**TASK DESCRIPTION**
In the data, find the word "from" and copy out every line that has it.

::: RECORDED DATA

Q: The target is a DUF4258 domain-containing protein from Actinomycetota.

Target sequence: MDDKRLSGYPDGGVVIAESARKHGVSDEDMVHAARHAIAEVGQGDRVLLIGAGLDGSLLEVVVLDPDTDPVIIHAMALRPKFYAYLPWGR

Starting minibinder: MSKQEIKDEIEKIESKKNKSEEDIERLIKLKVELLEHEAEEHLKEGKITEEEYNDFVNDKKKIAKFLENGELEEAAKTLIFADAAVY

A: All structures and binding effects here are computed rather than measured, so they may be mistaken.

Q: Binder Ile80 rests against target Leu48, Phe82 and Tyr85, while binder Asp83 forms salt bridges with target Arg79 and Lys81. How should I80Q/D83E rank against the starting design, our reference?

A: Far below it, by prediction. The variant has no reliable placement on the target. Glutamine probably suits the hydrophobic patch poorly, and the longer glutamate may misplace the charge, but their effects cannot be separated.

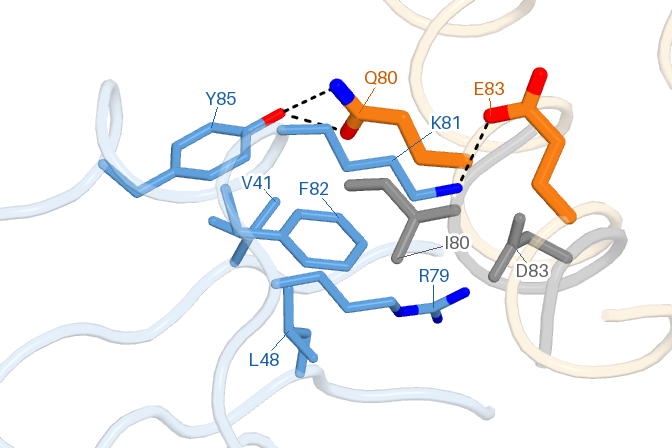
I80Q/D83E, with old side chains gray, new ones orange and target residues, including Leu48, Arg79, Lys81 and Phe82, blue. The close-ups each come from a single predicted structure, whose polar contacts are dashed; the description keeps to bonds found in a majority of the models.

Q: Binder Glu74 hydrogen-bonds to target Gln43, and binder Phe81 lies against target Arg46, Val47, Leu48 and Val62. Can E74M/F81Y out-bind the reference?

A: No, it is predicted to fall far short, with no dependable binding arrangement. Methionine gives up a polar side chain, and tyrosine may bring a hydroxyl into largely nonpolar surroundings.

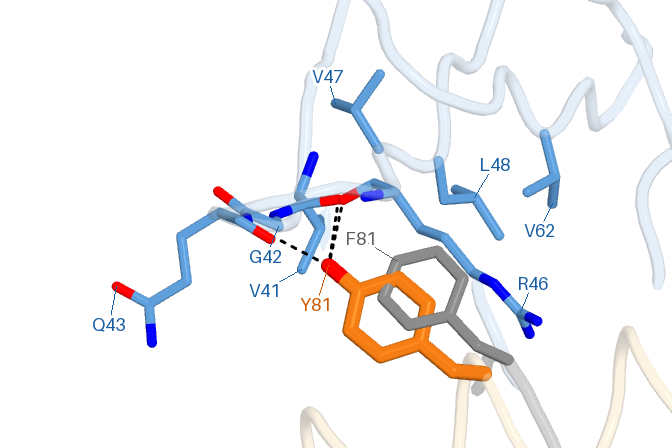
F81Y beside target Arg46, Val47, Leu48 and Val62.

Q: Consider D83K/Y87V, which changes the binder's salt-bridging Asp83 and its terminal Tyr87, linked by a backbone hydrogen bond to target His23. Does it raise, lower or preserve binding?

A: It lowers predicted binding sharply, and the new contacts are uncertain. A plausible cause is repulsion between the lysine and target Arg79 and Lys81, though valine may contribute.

::::::

**RESULT**
Q: The target is a DUF4258 domain-containing protein from Actinomycetota.
I80Q/D83E, with old side chains gray, new ones orange and target residues, including Leu48, Arg79, Lys81 and Phe82, blue. The close-ups each come from a single predicted structure, whose polar contacts are dashed; the description keeps to bonds found in a majority of the models.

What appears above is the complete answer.